About this exercise — When the line containing "Each trial changes" is found in the data below, copy it and each line after it through the line containing "Against the current lead, L2G+E13L+F44D", exactly and with no others.

====== Source material

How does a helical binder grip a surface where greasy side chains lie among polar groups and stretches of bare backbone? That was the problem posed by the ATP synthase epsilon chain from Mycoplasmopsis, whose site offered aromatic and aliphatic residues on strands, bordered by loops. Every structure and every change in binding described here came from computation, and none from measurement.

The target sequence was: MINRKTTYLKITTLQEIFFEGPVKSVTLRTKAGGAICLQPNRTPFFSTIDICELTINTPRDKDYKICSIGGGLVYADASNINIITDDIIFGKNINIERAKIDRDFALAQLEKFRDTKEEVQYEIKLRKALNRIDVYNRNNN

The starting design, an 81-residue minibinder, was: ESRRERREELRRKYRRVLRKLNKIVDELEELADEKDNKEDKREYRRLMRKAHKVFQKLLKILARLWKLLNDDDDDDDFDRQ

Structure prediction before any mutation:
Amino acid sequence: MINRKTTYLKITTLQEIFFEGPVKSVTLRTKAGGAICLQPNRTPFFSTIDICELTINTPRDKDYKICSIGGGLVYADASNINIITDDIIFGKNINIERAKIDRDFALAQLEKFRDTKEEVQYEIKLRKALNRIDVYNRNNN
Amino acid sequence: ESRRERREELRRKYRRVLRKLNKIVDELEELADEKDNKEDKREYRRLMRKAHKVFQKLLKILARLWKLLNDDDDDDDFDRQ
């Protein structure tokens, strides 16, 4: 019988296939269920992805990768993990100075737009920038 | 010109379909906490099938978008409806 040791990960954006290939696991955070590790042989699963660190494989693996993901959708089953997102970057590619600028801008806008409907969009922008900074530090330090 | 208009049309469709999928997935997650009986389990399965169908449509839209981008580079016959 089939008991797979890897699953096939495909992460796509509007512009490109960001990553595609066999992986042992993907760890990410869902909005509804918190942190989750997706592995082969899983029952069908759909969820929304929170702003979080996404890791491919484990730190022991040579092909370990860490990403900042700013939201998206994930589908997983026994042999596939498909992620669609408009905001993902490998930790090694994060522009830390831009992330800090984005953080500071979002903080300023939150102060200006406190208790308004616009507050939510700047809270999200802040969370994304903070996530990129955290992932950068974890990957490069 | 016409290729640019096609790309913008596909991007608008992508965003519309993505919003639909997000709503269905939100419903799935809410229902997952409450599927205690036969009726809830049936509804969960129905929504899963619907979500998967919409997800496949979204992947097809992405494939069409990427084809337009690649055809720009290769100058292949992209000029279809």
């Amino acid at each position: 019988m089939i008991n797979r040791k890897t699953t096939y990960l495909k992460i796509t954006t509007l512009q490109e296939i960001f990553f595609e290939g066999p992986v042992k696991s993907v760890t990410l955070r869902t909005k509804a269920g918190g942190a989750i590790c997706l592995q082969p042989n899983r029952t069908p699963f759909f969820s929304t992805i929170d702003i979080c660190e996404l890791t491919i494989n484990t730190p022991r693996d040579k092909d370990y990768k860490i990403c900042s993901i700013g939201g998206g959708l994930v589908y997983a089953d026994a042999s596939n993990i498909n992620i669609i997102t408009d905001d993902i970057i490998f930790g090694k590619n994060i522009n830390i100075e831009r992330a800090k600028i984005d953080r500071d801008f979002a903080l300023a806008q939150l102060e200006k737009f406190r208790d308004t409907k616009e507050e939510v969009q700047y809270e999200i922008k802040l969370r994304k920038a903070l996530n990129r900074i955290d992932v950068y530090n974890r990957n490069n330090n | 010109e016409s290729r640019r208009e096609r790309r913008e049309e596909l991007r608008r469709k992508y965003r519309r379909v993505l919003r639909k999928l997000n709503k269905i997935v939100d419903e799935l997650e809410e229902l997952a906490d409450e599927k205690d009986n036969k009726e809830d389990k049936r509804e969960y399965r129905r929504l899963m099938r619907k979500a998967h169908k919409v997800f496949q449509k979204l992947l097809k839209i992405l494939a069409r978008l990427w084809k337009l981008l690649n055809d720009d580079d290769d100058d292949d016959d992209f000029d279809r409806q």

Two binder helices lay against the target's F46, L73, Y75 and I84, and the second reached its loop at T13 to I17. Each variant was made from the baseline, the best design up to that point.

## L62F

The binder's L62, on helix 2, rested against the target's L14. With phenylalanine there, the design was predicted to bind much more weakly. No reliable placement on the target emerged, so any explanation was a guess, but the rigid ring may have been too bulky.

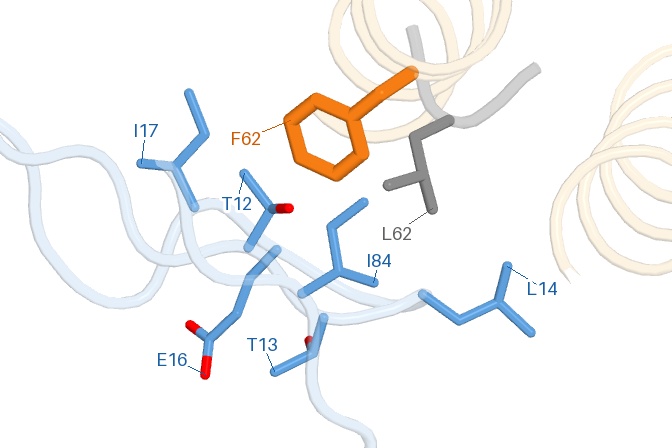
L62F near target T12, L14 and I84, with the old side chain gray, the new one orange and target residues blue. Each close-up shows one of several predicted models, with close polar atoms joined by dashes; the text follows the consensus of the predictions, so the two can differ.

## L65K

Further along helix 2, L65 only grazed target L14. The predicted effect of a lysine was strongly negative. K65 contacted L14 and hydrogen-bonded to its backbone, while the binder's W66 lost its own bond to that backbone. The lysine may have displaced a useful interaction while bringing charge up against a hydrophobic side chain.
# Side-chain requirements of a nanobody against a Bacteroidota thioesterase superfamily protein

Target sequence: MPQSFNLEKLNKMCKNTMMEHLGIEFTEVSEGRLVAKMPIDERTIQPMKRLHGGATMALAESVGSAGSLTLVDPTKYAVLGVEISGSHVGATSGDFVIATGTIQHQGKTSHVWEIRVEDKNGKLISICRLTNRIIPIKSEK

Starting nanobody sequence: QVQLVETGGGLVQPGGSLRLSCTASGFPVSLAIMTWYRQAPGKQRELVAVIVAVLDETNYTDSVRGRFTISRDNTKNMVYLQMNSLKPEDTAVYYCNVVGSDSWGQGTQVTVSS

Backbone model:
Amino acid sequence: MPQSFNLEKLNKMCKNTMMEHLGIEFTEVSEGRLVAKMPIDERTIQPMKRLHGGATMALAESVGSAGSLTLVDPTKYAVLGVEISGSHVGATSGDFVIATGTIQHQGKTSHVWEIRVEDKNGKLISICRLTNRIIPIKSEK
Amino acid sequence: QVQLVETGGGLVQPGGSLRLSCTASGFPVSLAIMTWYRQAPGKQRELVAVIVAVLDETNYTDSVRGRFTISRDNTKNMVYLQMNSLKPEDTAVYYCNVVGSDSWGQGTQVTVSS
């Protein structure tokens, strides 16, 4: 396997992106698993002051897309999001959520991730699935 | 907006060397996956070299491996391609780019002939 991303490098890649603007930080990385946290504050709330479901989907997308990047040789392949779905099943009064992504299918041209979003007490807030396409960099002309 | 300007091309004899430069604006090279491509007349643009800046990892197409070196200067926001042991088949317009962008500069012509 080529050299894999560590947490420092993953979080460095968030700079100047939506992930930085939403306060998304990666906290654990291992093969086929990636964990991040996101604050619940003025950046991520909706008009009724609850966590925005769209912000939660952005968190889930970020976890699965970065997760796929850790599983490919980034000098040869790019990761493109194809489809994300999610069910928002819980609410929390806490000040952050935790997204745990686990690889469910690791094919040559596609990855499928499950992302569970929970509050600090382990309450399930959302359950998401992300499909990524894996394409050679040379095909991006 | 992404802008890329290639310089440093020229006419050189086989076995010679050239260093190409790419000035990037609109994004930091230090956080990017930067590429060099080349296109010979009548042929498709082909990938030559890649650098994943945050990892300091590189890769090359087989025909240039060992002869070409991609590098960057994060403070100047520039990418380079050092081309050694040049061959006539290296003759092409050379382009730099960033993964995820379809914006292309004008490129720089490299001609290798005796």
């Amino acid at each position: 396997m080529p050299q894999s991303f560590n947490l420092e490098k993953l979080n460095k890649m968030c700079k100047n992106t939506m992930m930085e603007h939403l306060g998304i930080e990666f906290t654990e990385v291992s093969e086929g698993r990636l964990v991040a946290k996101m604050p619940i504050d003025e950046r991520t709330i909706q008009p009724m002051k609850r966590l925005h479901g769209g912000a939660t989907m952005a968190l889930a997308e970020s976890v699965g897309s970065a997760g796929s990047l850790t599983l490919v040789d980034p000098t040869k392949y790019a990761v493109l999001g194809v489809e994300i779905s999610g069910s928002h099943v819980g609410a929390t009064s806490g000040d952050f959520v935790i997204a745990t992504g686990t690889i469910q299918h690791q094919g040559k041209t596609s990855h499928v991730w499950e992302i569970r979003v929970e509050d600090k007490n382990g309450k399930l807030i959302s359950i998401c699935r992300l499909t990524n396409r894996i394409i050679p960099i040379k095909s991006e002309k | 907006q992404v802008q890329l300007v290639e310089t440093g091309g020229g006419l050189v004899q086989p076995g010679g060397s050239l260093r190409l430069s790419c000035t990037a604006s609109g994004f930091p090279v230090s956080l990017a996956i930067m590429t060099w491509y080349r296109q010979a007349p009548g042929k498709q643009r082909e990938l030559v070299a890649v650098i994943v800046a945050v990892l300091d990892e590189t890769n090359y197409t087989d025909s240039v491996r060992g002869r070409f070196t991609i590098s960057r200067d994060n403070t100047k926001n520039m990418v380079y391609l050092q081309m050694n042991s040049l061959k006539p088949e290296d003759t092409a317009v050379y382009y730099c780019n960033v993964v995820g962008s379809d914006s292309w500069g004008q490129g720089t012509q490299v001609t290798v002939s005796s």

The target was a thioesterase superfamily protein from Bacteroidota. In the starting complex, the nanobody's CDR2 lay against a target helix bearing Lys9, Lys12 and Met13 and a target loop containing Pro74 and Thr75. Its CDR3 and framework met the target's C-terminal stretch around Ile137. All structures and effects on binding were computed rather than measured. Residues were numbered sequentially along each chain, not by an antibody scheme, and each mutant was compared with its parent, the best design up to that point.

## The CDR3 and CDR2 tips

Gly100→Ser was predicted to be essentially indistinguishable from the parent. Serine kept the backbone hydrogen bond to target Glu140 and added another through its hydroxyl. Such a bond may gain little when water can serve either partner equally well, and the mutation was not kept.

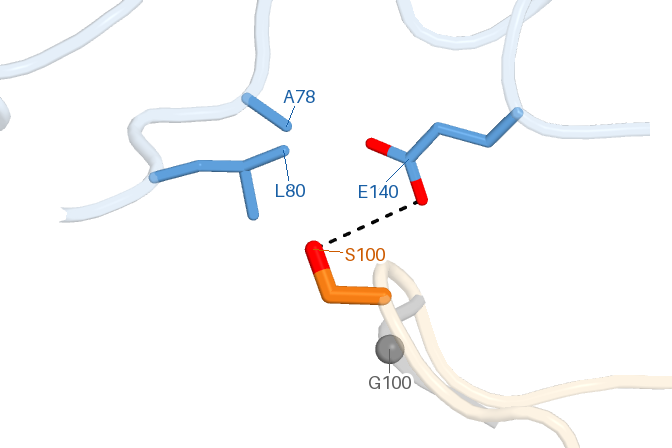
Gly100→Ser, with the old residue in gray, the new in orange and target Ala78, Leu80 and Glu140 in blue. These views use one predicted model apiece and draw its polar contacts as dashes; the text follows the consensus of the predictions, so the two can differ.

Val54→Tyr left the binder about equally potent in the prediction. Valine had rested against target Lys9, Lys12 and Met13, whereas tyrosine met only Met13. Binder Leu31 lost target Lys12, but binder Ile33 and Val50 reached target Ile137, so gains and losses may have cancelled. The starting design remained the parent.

============
====== Source material

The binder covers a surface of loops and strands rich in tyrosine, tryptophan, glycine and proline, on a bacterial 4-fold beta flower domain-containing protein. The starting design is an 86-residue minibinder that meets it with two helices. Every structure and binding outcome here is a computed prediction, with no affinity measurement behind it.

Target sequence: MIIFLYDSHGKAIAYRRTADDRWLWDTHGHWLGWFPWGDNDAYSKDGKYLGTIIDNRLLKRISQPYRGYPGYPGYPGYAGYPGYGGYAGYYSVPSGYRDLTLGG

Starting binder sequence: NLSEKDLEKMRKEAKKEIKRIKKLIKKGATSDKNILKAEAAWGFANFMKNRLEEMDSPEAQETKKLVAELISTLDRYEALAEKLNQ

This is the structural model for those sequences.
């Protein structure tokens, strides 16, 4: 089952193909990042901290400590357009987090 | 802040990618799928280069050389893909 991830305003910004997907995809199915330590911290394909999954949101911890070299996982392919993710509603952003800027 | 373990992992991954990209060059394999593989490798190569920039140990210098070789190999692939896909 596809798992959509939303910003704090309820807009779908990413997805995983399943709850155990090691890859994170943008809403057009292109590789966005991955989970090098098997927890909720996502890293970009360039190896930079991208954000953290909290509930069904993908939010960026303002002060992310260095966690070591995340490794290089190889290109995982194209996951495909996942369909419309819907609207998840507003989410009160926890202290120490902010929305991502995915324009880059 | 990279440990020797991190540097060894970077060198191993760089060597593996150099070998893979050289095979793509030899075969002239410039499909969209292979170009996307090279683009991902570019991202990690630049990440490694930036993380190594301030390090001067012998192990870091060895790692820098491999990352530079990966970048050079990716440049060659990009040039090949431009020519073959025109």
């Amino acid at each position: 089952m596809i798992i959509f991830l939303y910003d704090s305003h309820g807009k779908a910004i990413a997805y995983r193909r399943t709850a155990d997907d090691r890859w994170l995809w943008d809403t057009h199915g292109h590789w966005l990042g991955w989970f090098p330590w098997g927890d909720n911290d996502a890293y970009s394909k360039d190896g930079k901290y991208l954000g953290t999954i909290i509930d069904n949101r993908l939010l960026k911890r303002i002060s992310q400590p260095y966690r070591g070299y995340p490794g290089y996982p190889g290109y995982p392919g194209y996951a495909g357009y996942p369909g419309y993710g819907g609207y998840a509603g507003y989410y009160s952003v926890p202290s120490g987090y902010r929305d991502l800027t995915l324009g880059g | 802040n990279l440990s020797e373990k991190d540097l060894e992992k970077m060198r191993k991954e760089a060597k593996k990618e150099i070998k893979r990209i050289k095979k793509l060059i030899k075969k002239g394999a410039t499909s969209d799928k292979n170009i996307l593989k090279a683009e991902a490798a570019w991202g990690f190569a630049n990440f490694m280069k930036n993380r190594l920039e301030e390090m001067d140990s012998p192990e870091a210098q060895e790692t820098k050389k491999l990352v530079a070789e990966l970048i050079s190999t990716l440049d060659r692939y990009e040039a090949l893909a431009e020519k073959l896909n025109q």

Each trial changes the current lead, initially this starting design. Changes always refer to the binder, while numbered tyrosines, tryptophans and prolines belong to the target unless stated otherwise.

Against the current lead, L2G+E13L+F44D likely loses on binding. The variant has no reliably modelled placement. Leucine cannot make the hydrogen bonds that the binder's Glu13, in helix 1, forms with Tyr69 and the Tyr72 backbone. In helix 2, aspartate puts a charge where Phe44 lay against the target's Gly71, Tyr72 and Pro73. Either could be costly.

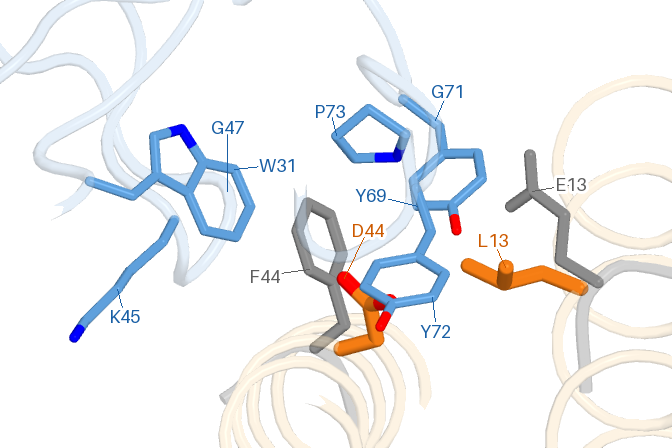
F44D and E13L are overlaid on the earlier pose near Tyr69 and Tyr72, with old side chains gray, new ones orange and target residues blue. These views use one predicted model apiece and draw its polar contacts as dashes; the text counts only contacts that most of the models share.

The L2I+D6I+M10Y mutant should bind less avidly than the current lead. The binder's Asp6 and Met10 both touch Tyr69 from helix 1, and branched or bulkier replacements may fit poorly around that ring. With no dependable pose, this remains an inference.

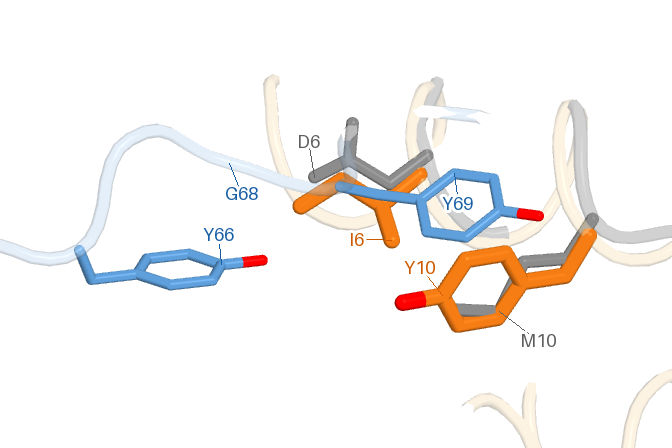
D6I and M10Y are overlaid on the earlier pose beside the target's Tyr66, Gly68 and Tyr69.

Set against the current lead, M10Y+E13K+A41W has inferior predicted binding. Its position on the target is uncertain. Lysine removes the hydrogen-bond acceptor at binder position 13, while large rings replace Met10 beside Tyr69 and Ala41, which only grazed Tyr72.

============
====== Source material

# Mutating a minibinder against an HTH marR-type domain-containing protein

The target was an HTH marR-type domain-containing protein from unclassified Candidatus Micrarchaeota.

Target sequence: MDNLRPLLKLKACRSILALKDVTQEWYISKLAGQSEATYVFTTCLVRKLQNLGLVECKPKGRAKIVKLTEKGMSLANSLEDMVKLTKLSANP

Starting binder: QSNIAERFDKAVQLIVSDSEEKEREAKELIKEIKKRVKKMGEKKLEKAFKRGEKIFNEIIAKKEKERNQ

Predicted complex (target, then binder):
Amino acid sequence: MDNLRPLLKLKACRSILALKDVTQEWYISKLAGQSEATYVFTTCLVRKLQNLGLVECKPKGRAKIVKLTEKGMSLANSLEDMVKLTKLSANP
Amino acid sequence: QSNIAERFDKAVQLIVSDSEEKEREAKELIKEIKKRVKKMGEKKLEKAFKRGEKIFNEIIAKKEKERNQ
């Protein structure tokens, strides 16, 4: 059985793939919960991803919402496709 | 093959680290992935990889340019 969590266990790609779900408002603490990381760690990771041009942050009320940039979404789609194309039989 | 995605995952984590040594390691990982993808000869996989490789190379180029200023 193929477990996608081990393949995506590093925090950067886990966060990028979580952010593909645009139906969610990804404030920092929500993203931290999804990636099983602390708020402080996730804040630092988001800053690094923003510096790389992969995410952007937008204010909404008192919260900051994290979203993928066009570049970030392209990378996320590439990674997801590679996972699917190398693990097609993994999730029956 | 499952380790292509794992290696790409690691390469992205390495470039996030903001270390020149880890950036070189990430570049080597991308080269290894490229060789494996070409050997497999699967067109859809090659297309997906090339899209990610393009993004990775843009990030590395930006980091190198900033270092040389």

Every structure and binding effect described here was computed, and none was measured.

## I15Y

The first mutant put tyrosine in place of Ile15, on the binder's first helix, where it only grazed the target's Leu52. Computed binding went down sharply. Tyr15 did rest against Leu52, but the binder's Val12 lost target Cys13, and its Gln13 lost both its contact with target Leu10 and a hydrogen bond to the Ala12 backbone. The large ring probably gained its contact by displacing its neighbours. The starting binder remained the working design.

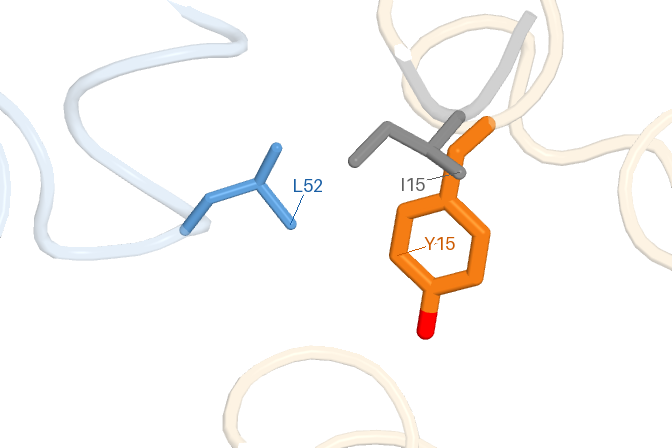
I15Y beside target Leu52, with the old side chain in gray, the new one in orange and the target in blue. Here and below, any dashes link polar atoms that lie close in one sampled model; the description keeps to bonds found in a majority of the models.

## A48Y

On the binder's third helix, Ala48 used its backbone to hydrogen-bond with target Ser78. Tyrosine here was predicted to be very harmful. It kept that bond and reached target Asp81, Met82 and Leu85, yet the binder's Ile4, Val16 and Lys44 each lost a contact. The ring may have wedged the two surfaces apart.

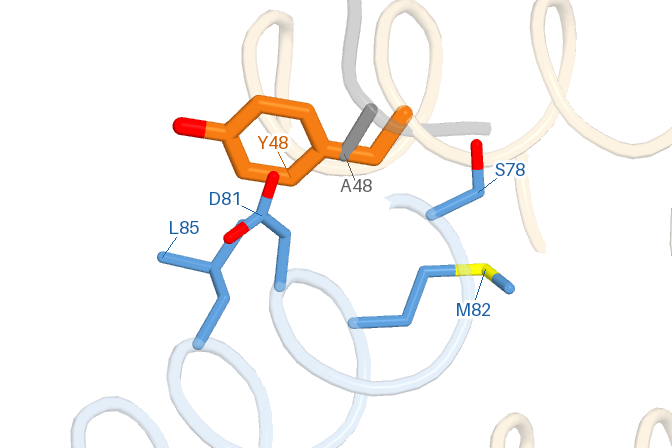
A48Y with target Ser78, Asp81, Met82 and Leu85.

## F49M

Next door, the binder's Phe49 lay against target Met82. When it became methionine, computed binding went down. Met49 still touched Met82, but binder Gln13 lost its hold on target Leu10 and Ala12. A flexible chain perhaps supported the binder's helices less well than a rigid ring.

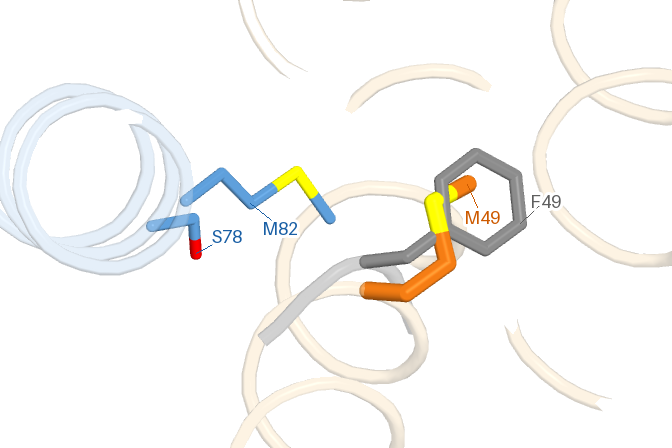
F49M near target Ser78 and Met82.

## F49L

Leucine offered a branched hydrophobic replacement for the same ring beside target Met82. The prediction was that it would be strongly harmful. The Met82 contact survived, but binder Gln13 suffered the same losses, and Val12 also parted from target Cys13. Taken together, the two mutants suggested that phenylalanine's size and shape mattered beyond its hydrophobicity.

============

Written response —
Each trial changes the current lead, initially this starting design. Changes always refer to the binder, while numbered tyrosines, tryptophans and prolines belong to the target unless stated otherwise.

Against the current lead, L2G+E13L+F44D likely loses on binding. The variant has no reliably modelled placement. Leucine cannot make the hydrogen bonds that the binder's Glu13, in helix 1, forms with Tyr69 and the Tyr72 backbone. In helix 2, aspartate puts a charge where Phe44 lay against the target's Gly71, Tyr72 and Pro73. Either could be costly.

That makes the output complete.